Copy all of the records below verbatim.

++++++++++++++++++++

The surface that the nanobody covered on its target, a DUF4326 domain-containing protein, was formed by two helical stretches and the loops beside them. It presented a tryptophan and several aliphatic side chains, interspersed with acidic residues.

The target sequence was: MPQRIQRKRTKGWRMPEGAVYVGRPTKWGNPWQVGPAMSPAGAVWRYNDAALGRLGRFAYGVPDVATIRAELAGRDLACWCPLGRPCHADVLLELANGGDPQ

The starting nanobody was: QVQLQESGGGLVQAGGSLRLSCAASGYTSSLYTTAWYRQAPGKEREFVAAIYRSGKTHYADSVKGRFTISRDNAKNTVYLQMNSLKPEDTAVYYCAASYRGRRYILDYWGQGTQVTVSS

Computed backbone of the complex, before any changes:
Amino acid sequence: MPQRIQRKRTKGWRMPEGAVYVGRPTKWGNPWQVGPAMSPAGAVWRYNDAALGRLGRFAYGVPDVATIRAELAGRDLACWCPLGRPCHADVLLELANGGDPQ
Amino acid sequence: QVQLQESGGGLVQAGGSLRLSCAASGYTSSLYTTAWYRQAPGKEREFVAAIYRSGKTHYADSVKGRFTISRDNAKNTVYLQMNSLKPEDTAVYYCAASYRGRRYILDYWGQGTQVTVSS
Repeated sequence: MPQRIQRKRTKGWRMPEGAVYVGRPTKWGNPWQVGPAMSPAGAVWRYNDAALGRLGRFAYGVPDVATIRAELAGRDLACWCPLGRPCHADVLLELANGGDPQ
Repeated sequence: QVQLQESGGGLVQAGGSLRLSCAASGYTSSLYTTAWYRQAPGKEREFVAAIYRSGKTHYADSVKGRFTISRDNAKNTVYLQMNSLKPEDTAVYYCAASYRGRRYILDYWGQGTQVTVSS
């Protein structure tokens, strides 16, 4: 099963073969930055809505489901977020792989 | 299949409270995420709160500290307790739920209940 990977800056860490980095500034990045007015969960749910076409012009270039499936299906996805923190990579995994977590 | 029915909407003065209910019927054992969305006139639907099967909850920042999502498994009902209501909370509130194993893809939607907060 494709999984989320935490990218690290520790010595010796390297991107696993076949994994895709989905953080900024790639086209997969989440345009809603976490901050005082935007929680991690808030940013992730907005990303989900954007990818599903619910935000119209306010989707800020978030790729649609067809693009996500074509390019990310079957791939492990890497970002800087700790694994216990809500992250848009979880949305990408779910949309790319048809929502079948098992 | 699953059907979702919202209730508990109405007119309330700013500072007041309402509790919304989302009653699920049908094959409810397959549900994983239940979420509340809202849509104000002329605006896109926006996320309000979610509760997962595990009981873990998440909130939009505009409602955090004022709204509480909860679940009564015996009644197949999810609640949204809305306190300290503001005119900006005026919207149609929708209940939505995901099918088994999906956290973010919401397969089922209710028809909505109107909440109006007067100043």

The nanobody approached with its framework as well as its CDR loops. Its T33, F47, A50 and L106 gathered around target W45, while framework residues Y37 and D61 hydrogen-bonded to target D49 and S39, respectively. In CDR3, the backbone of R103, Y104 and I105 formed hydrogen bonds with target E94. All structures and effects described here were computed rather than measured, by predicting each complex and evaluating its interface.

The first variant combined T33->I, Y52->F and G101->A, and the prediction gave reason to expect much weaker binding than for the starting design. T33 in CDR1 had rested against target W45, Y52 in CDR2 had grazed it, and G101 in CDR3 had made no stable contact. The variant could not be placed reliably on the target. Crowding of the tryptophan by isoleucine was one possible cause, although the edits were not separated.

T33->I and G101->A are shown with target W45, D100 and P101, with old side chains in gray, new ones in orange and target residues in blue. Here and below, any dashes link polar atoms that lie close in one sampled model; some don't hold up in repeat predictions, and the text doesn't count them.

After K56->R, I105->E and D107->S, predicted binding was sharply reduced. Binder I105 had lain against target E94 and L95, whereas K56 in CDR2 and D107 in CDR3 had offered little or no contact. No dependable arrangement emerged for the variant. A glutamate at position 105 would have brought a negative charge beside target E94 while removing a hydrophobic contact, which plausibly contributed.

++++++++++++++++++++

◆ **Written solution**:
The surface that the nanobody covered on its target, a DUF4326 domain-containing protein, was formed by two helical stretches and the loops beside them. It presented a tryptophan and several aliphatic side chains, interspersed with acidic residues.

The target sequence was: MPQRIQRKRTKGWRMPEGAVYVGRPTKWGNPWQVGPAMSPAGAVWRYNDAALGRLGRFAYGVPDVATIRAELAGRDLACWCPLGRPCHADVLLELANGGDPQ

The starting nanobody was: QVQLQESGGGLVQAGGSLRLSCAASGYTSSLYTTAWYRQAPGKEREFVAAIYRSGKTHYADSVKGRFTISRDNAKNTVYLQMNSLKPEDTAVYYCAASYRGRRYILDYWGQGTQVTVSS

Computed backbone of the complex, before any changes:
Amino acid sequence: MPQRIQRKRTKGWRMPEGAVYVGRPTKWGNPWQVGPAMSPAGAVWRYNDAALGRLGRFAYGVPDVATIRAELAGRDLACWCPLGRPCHADVLLELANGGDPQ
Amino acid sequence: QVQLQESGGGLVQAGGSLRLSCAASGYTSSLYTTAWYRQAPGKEREFVAAIYRSGKTHYADSVKGRFTISRDNAKNTVYLQMNSLKPEDTAVYYCAASYRGRRYILDYWGQGTQVTVSS
Repeated sequence: MPQRIQRKRTKGWRMPEGAVYVGRPTKWGNPWQVGPAMSPAGAVWRYNDAALGRLGRFAYGVPDVATIRAELAGRDLACWCPLGRPCHADVLLELANGGDPQ
Repeated sequence: QVQLQESGGGLVQAGGSLRLSCAASGYTSSLYTTAWYRQAPGKEREFVAAIYRSGKTHYADSVKGRFTISRDNAKNTVYLQMNSLKPEDTAVYYCAASYRGRRYILDYWGQGTQVTVSS
């Protein structure tokens, strides 16, 4: 099963073969930055809505489901977020792989 | 299949409270995420709160500290307790739920209940 990977800056860490980095500034990045007015969960749910076409012009270039499936299906996805923190990579995994977590 | 029915909407003065209910019927054992969305006139639907099967909850920042999502498994009902209501909370509130194993893809939607907060 494709999984989320935490990218690290520790010595010796390297991107696993076949994994895709989905953080900024790639086209997969989440345009809603976490901050005082935007929680991690808030940013992730907005990303989900954007990818599903619910935000119209306010989707800020978030790729649609067809693009996500074509390019990310079957791939492990890497970002800087700790694994216990809500992250848009979880949305990408779910949309790319048809929502079948098992 | 699953059907979702919202209730508990109405007119309330700013500072007041309402509790919304989302009653699920049908094959409810397959549900994983239940979420509340809202849509104000002329605006896109926006996320309000979610509760997962595990009981873990998440909130939009505009409602955090004022709204509480909860679940009564015996009644197949999810609640949204809305306190300290503001005119900006005026919207149609929708209940939505995901099918088994999906956290973010919401397969089922209710028809909505109107909440109006007067100043």

The nanobody approached with its framework as well as its CDR loops. Its T33, F47, A50 and L106 gathered around target W45, while framework residues Y37 and D61 hydrogen-bonded to target D49 and S39, respectively. In CDR3, the backbone of R103, Y104 and I105 formed hydrogen bonds with target E94. All structures and effects described here were computed rather than measured, by predicting each complex and evaluating its interface.

The first variant combined T33->I, Y52->F and G101->A, and the prediction gave reason to expect much weaker binding than for the starting design. T33 in CDR1 had rested against target W45, Y52 in CDR2 had grazed it, and G101 in CDR3 had made no stable contact. The variant could not be placed reliably on the target. Crowding of the tryptophan by isoleucine was one possible cause, although the edits were not separated.

T33->I and G101->A are shown with target W45, D100 and P101, with old side chains in gray, new ones in orange and target residues in blue. Here and below, any dashes link polar atoms that lie close in one sampled model; some don't hold up in repeat predictions, and the text doesn't count them.

After K56->R, I105->E and D107->S, predicted binding was sharply reduced. Binder I105 had lain against target E94 and L95, whereas K56 in CDR2 and D107 in CDR3 had offered little or no contact. No dependable arrangement emerged for the variant. A glutamate at position 105 would have brought a negative charge beside target E94 while removing a hydrophobic contact, which plausibly contributed.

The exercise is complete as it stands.